The format has been licensed across the world, with many countries producing their own series of the programme and is the second most popular international franchise, behind only the Who Wants to Be a Millionaire? franchise, which also originated in the UK.

==Strategy for banking money==
In a New Scientist blog article, Erica Klarreich argues that there are only two sensible strategies in Weakest Link (the American edition) when it comes to banking money. Either players should choose to bank after every correct answer, or after six straight correct answers to maximize the pot. The correct strategy to take will depend upon the team members' skill at answering questions. For all but the weakest teams, the optimal strategy is to raise the pot six straight times without banking. But since this happens so seldom on the show, Klarreich argues, the dominant strategy will usually be instead to bank after every question. The common practice of banking after just three questions would only outperform the strategy of banking after every question if a team maintained a success rate of over 67%.

==Cultural references==

Anne Robinson's catchphrase "You are the weakest link. Goodbye!" has appeared in popular culture, including references in Family Guy, Scary Movie 2, How I Met Your Mother, The Garfield Show and The League of Gentlemen.

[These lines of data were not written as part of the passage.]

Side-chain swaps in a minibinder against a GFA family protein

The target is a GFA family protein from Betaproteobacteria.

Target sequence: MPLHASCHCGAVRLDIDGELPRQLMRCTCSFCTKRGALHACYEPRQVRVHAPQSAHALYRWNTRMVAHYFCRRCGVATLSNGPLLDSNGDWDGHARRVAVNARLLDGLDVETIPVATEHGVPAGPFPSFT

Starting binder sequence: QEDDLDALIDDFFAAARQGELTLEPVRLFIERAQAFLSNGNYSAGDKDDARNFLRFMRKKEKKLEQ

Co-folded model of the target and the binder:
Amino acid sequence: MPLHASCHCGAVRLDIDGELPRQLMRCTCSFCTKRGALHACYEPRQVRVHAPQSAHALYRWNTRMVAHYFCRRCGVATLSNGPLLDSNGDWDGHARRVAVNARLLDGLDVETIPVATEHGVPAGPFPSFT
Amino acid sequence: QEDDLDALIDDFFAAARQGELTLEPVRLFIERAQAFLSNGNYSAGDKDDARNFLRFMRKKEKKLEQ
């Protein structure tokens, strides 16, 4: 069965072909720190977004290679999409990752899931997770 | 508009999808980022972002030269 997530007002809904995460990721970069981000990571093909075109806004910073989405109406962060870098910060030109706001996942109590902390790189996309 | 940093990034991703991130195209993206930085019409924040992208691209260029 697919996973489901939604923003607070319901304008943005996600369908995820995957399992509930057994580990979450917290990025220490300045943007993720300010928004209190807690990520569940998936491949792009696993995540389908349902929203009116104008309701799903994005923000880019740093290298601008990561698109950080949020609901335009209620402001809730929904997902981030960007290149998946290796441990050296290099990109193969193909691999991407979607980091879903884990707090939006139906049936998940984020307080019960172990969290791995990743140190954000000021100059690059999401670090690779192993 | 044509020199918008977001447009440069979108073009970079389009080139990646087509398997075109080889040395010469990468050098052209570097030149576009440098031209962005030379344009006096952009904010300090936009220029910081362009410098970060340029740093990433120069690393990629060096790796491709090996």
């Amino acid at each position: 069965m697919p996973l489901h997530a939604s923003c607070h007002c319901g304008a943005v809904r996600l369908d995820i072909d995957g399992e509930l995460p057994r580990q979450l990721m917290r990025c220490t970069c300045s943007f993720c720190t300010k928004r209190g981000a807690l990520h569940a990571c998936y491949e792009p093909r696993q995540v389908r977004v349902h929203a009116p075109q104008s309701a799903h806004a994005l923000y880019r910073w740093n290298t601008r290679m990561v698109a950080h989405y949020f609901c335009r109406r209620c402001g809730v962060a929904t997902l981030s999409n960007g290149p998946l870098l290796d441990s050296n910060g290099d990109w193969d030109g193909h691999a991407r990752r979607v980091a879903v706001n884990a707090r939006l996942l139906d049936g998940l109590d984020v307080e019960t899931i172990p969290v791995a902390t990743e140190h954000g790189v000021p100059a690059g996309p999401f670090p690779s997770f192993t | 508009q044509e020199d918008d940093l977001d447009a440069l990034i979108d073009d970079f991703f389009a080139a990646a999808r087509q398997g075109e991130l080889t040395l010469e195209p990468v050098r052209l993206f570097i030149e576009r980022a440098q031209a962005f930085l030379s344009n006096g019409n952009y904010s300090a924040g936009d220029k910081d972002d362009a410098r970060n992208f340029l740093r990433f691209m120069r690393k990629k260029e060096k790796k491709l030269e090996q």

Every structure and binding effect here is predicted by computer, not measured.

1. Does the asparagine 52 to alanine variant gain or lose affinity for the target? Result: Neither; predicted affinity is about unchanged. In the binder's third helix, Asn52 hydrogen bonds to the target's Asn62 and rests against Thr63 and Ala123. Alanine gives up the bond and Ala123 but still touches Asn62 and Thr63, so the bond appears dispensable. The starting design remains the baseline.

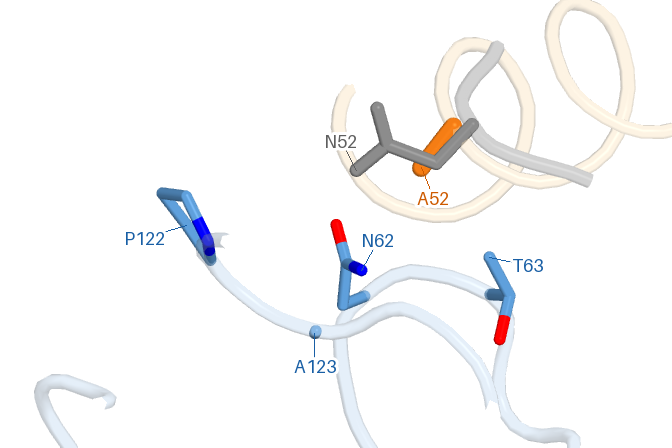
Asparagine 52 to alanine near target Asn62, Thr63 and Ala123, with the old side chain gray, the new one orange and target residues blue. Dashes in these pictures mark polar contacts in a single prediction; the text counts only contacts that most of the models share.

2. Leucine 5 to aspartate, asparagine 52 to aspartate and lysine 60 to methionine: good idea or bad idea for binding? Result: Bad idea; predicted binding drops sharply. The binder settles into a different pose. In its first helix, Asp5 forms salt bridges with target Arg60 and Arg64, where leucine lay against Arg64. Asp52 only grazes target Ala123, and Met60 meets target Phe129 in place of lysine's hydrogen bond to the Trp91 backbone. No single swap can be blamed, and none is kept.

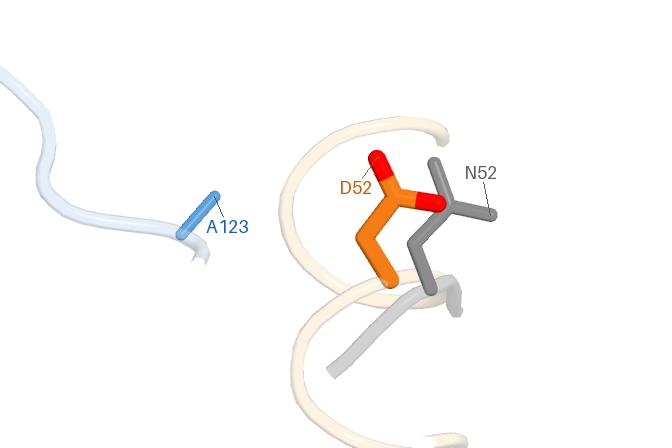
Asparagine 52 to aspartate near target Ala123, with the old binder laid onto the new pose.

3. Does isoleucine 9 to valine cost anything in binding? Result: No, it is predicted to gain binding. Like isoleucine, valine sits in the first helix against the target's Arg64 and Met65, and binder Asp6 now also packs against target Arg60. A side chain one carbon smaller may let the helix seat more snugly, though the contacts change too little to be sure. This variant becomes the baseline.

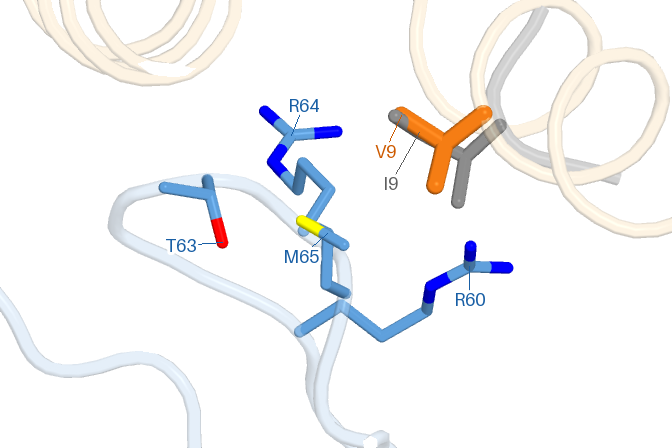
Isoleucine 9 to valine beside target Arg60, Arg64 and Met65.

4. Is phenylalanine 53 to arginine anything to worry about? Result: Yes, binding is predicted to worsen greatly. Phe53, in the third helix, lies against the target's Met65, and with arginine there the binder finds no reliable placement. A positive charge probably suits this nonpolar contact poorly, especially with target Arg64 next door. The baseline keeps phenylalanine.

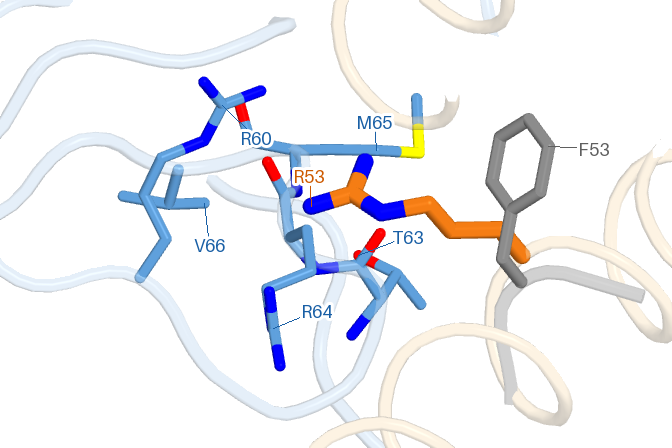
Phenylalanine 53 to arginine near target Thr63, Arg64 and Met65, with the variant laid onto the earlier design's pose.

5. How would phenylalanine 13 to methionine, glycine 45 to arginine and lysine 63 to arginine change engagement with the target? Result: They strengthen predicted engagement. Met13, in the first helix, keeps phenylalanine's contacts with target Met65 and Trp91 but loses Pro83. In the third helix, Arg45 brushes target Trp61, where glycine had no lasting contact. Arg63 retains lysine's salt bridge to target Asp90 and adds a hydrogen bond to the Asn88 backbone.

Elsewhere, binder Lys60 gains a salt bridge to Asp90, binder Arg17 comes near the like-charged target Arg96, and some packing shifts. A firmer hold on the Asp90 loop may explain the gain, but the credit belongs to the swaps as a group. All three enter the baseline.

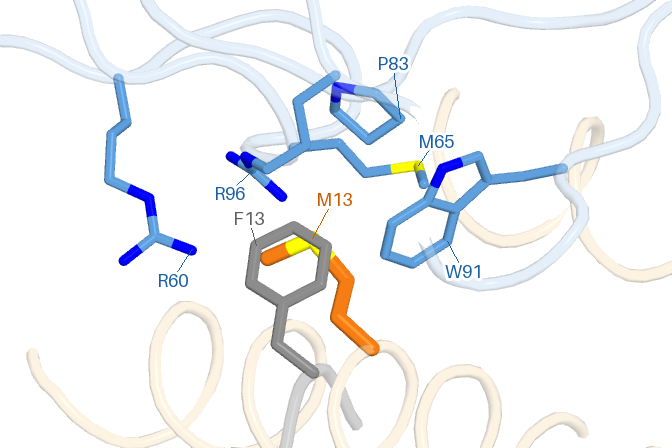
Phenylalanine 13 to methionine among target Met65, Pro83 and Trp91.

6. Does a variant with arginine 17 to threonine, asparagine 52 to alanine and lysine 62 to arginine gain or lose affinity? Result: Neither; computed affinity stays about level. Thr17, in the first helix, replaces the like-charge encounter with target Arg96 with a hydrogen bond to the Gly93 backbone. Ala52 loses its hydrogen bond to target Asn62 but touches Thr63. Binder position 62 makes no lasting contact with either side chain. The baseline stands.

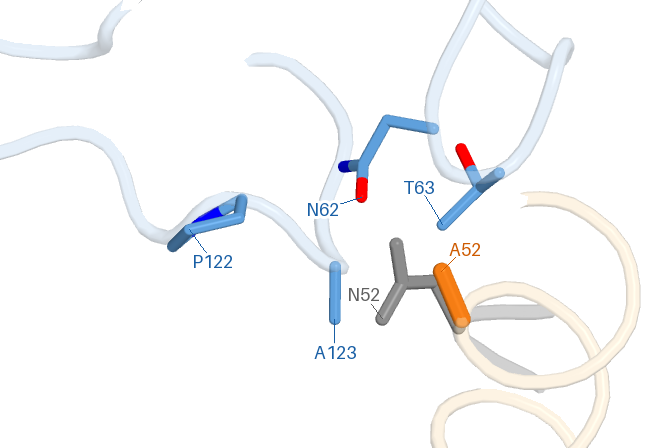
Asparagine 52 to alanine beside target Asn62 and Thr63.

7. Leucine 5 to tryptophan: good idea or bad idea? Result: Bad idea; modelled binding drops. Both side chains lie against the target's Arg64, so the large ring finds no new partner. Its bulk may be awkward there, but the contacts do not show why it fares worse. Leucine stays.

The comedy series That Mitchell and Webb Look broadcast a sketch based on Weakest Link called Hole in the Ring, featuring Robert Webb as an overly harsh presenter who makes mistakes whilst reading questions.

Two fictional television shows, Doctor Who and My Family, have depicted their own versions of Weakest Link in their episodes. The Doctor Who edition, broadcast in 2005, depicts a futuristic version of the show in the year 200,100, with only six contestants and presented by an 'Anne Droid' (voiced by Anne Robinson). A later special edition of Weakest Link features nine cast members of Doctor Who playing the game, and the show is introduced by the Anne Droid. The real Anne walks on stage almost instantly as the droid begins the show, unplugs it, and says, "I don't think so. I think we'll do that again." She then presents the show herself and proceeds as normal.

In the seventh series of the British television show My Family, broadcast in 2007, the main characters Ben, Susan, Janey, Michael, Abi, Roger, and Alfie, along with Susan's mother and her husband, compete on the show for a special family edition, after Michael forges all of their signatures to get on it. The real Anne Robinson guest stars as the host.